Przy obracaniu tej nakrętki warto i zalecam kluczem 7 przytrzymać drugą część śruby ( niewidoczną na zdjęciu ) . Niestety nie mam małych zwinnych dłoni więc musiałem rozebrać całość podłokietnika tak jak do wymiany linki hamulcowej.
Cały podłokietnik trzyma się na 6 śrubach po dwie z prawej i lewej strony przy podłodze oraz dwie widoczne na dnie schowka.
Po ich odkręceniu trzeba wyciągnąć popielniczkę z tylnej części i wyszarpać tylną część podłokietnika. Jest na zatrzaskach i łatwo wychodzi.
Trzeba jeszcze odkręcić dodatkowe dwie śruby trzymające ruchomą część podłokietnika. Widoczne są po otwarciu podłokietnika do góry. Całość ściągamy do góry.
Przy zaciągniętym ręcznym jest łatwiej to zrobić. Tyle.
Składamy w odwrotnej kolejności.
Całość zajęła mi około 30 minut.
-
Taka regulacja hamulca ręcznego w Tucsonie jak opisał kolega powyżej jest właściwa, ale trzeba pamiętać, że Tucson ręczny hamulec ma nie tarczowy a klockowy - hamują nie klocki a szczęki.

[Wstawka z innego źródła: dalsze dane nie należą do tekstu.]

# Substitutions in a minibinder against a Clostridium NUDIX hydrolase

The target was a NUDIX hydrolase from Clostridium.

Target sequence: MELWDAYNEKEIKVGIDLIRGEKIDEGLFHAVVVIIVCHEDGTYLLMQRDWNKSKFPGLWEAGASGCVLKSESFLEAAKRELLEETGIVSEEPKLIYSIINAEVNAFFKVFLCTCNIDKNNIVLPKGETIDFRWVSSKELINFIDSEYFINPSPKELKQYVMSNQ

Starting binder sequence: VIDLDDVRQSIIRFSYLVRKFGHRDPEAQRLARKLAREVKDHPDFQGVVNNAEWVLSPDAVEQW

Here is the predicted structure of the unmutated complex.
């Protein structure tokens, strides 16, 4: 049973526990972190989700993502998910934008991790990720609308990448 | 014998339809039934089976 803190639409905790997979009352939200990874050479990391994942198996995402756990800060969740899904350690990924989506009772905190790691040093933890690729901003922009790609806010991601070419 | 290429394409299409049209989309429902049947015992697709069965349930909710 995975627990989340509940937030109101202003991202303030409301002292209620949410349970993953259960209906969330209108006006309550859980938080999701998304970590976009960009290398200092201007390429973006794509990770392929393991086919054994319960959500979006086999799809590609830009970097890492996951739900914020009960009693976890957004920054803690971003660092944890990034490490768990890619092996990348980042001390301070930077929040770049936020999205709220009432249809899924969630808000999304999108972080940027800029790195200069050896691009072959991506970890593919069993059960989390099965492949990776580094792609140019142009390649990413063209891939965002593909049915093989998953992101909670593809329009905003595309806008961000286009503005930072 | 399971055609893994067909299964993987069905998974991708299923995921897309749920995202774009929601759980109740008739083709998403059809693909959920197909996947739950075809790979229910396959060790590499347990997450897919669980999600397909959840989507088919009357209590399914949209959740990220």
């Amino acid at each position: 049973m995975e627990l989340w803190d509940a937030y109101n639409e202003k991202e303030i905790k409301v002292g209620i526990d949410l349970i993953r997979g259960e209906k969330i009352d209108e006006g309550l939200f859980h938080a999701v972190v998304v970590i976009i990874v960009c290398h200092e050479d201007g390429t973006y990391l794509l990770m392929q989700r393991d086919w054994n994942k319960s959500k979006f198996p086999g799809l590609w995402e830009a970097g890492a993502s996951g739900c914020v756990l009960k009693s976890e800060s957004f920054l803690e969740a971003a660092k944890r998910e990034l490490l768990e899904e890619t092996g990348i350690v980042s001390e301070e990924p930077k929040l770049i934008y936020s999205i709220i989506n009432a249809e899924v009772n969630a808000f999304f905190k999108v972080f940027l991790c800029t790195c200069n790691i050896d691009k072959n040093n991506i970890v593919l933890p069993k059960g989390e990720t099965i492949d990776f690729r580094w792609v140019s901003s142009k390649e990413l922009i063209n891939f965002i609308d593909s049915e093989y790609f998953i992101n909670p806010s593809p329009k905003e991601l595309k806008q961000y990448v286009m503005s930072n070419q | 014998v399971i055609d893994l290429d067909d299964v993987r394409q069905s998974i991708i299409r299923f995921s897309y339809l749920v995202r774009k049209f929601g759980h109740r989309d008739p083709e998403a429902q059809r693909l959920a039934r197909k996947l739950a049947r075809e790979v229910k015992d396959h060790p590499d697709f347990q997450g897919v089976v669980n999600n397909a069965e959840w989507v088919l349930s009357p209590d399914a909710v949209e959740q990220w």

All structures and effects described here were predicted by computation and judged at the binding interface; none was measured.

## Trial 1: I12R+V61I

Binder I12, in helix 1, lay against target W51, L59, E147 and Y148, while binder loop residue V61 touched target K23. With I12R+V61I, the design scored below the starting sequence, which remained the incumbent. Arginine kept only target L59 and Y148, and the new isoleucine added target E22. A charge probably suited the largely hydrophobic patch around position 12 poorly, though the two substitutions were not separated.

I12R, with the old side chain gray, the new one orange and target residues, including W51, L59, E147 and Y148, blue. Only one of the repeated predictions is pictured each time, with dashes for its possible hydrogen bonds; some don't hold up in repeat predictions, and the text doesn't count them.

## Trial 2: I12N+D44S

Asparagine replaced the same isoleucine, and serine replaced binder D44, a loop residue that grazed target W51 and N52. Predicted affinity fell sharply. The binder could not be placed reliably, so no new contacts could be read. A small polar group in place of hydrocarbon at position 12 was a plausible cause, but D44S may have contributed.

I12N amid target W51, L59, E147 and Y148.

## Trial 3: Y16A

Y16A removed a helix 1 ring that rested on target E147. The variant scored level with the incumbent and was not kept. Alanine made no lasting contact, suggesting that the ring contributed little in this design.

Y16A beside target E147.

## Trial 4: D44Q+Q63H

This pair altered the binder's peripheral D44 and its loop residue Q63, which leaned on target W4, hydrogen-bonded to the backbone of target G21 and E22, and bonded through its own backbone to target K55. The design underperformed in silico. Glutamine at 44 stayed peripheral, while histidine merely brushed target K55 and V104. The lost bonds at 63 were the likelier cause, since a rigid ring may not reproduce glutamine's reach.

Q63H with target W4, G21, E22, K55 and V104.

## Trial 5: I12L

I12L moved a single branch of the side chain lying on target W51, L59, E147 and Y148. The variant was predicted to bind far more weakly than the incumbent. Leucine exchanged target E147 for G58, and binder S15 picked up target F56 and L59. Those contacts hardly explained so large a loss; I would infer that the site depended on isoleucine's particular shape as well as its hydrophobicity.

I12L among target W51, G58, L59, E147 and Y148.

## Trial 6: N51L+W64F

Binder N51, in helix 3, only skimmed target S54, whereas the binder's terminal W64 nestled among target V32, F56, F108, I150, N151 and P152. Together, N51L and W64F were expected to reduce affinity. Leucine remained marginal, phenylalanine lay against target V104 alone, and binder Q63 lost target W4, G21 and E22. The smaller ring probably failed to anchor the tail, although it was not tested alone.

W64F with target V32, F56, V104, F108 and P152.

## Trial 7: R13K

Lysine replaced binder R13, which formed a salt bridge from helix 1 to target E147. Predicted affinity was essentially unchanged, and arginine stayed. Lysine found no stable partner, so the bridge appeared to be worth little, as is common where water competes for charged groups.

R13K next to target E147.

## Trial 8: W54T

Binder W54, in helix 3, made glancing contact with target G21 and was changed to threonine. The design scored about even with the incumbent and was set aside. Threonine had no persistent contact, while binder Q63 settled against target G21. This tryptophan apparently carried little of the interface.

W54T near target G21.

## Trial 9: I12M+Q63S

Szczęki reguluje się po zdjęciu tylnych kół i poprzez otwory w bębno - tarczach ustawia się we właściwym położeniu szczęki w stosunku do bębna. Regulacja naciągiem linki przy zużytych okładzinach szczęk nic nie da ale za to można uszkodzić hamulec ręczny i bębny.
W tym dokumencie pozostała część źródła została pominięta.